Die Arbeit des Versicherungsmaklers ist eine auf die Vermittlung von Versicherungen gerichtete Tätigkeit. Die Beratung zum PKV-Tarifwechsel gehört somit nicht zu dessen Berufsbild. Vor diesem Hintergrund können Sie  bereits gezahlte Erfolgshonorare möglicherweise wieder zurück verlangen.

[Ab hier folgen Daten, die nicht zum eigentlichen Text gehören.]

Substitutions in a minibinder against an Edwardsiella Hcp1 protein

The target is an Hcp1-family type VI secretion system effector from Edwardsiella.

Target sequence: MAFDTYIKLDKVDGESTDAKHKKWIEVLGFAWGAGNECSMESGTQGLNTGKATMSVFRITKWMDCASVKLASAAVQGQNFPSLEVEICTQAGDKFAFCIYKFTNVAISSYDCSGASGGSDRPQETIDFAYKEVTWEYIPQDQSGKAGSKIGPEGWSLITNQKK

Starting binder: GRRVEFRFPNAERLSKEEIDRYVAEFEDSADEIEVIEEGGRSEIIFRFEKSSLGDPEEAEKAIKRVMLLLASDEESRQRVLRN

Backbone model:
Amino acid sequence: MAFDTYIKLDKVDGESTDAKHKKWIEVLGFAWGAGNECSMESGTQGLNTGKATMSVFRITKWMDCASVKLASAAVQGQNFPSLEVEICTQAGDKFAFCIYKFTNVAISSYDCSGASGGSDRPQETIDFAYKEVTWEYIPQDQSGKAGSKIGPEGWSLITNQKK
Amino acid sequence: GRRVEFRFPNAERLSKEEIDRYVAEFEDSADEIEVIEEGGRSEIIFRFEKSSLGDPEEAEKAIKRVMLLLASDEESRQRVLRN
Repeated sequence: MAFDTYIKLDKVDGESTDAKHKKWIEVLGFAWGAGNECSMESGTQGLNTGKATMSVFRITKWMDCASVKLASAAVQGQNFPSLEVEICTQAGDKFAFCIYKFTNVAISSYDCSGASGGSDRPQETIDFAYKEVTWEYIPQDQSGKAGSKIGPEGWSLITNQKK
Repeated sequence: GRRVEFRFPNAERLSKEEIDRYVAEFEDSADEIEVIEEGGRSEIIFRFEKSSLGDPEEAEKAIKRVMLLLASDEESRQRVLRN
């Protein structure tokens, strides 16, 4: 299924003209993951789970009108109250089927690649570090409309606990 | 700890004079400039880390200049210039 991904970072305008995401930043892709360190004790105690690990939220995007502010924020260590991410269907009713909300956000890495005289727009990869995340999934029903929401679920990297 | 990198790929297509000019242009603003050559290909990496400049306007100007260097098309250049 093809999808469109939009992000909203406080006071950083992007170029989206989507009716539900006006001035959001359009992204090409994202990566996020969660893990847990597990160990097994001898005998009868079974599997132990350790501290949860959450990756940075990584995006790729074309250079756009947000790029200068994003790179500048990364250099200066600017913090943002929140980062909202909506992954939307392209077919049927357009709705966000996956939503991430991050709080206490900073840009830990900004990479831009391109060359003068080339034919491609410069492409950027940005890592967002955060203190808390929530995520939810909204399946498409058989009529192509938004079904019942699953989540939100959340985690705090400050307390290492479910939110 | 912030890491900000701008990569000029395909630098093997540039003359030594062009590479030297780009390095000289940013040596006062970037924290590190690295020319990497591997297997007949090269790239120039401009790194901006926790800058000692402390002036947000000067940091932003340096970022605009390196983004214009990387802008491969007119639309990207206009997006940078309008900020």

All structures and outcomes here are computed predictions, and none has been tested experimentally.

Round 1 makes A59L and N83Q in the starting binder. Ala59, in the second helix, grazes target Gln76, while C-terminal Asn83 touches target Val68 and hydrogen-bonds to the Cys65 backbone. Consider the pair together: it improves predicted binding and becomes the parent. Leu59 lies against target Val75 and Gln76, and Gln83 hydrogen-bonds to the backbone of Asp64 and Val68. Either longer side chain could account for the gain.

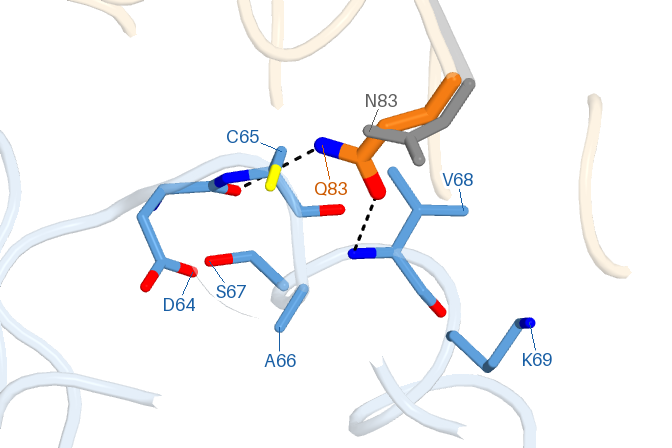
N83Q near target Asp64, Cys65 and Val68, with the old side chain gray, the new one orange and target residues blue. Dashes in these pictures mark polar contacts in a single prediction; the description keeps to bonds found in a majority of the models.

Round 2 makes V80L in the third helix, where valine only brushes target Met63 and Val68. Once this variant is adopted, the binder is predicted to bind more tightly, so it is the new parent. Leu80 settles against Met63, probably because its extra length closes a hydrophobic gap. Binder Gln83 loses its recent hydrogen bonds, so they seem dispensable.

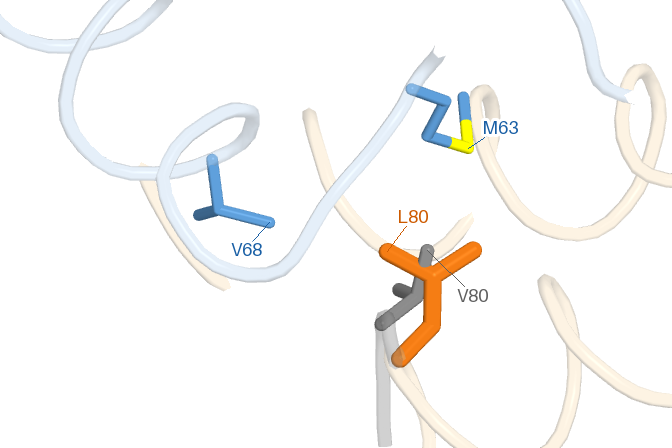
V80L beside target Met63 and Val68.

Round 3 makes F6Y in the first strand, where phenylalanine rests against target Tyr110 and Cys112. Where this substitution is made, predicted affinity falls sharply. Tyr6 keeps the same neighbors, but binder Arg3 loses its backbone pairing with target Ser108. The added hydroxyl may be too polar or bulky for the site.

In §34d GewO heißt es : “…..Die einem Versicherungsmakler oder Versicherungsvertreter erteilte Erlaubnis beinhaltet die Befugnis, Dritte, die nicht Verbraucher sind, bei der Vereinbarung, Änderung oder Prüfung von Versicherungsverträgen gegen gesondertes Entgelt rechtlich zu beraten……

 

Die meisten privat Krankenversicherten zahlen zu hohe Beiträge.  Doch es gibt Alternativen. Es bietet sich unter Umständen ein PKV-Tarifwechsel an. Schließlich hat jeder PKV-Kunde einen Rechtsanspruch auf den Tarifwechsel. Jedoch ist hier vorsichtig vorzugehen. Denn vergleichbare Leistungen in einem anderen Tarif können dennoch hohe Unterschiede bei der Erstattung von Krankheitskosten zur Folge haben. Eine mögliche Beitragsersparnis wird sodann zum Bumerang. Um dem Verbraucher im Zuge des PKV-Tarifwechsels eine Rechtssicherheit zu geben und ihm die Unsicherheiten zu nehmen, hat die Kanzlei für Versicherungsanalysen das Rechtsgutachten TAXAMUS ins Leben gerufen.

 

Erfolgshonorare sind unzulässig: Auch das Landgericht Hamburg hat in seinem Urteil (AZ: U 315 O 76/12) klipp und klar entschieden, dass Erfolgshonorare im Zusammenhang mit der Beratung zum Tarifwechsel innerhalb der Gesellschaft gem. § 204 VVG unzulässig sind. Auch die Verbraucherzentralen äußern sich in Bezug auf die erfolgsabhängige Tarifwechselberatung skeptisch.